You are a ruined man, or you are stricken by a great bereavement, or again, you see the fruit of toilsome years perish before your eyes. You cannot rebuild your fortune, raise the dead, recover your lost toil, and in the face of the inevitable, your arms drop. Then you neglect to care for your person, to keep your house, to guide your children. All this is pardonable, and how easy to understand! But it is exceedingly dangerous. To fold one’s hands and let things take their course, is to transform one evil into worse. You who think that you have nothing left to lose, will by that very thought lose what you have. Gather up the fragments that remain to you, and keep them with scrupulous care. In good time this little that is yours will be your consolation. The effort made will come to your relief, as the effort missed will turn against you. If nothing but a branch is left for you to cling to, cling to that branch; and if you stand alone in defense of a losing cause, do not throw down your arms to join the rout. After the deluge a few survivors repeopled the earth. The future sometimes rests in a single life as truly as life sometimes hangs by a thread. For strength, go to history and Nature. From the long travail of both you will learn that failure and fortune alike may come from the slightest cause, that it is not wise to neglect detail, and, above all, that we must know how to wait and to begin again.

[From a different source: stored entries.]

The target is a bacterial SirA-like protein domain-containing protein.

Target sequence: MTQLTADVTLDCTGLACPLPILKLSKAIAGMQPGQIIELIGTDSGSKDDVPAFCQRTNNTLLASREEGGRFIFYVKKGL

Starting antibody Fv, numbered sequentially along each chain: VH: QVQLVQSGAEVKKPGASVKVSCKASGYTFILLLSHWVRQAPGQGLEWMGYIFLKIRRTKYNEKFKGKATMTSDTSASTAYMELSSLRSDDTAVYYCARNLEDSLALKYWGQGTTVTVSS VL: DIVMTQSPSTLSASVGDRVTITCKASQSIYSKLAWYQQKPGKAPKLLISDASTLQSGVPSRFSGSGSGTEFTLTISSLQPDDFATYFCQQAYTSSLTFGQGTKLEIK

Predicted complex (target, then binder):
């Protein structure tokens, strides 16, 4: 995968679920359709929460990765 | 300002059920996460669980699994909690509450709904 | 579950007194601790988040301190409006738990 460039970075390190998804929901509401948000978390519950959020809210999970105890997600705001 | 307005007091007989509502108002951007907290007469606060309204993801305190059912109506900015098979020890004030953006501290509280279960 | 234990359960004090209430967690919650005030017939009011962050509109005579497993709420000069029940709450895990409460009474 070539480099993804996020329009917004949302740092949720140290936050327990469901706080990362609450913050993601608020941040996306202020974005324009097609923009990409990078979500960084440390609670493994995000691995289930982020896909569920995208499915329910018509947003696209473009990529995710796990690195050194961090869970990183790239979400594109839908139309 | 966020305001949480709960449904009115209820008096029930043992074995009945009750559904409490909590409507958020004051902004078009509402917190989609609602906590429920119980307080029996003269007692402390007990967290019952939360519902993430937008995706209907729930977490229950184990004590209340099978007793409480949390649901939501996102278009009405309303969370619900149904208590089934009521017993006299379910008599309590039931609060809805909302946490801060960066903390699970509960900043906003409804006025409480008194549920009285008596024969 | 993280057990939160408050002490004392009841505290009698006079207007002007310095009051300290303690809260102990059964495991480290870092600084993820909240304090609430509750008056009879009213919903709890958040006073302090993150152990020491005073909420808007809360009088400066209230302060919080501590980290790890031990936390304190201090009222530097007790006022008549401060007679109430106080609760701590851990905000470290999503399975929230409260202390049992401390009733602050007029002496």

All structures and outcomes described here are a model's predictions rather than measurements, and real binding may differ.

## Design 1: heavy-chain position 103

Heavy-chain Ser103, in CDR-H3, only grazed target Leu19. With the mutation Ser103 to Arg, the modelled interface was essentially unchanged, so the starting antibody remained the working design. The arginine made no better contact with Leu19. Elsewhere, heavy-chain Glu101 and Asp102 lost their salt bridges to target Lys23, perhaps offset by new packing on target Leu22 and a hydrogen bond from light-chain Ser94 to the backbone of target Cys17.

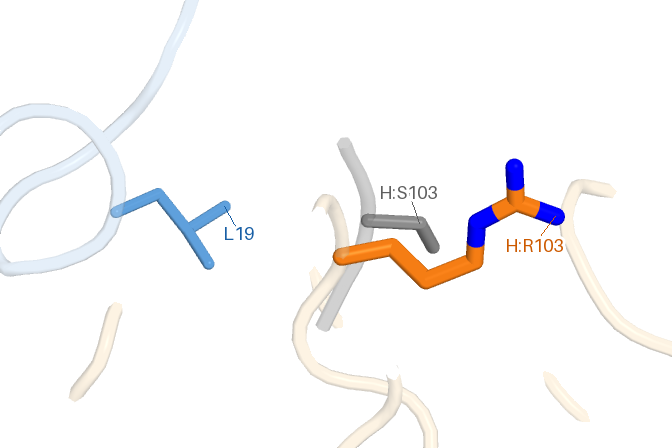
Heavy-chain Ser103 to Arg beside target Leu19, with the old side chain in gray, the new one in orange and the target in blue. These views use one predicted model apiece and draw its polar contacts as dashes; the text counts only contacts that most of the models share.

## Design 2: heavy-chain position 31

In speaking of simple duty I cannot help thinking of military life, and the examples it offers to combatants in this great struggle. He would little understand his soldier’s duty who, the army once beaten, should cease to brush his garments, polish his rifle, and observe discipline. “But what would be the use?” perhaps you ask. Are there not various fashions of being vanquished? Is it an indifferent matter to add to defeat, discouragement, disorder, and demoralization? No, it should never be forgotten that the least display of energy in these terrible moments is a sign of life and hope. At once everybody feels that all is not lost. During the disastrous retreat of 1813-1814, in the heart of the winter, when it had become almost impossible to present any sort of appearance, a general, I know not who, one morning presented himself to Napoleon, in full dress and freshly shaven. Seeing him thus, in the midst of the general demoralization, as elaborately attired as if for parade, the Emperor said: My general, you are a brave man!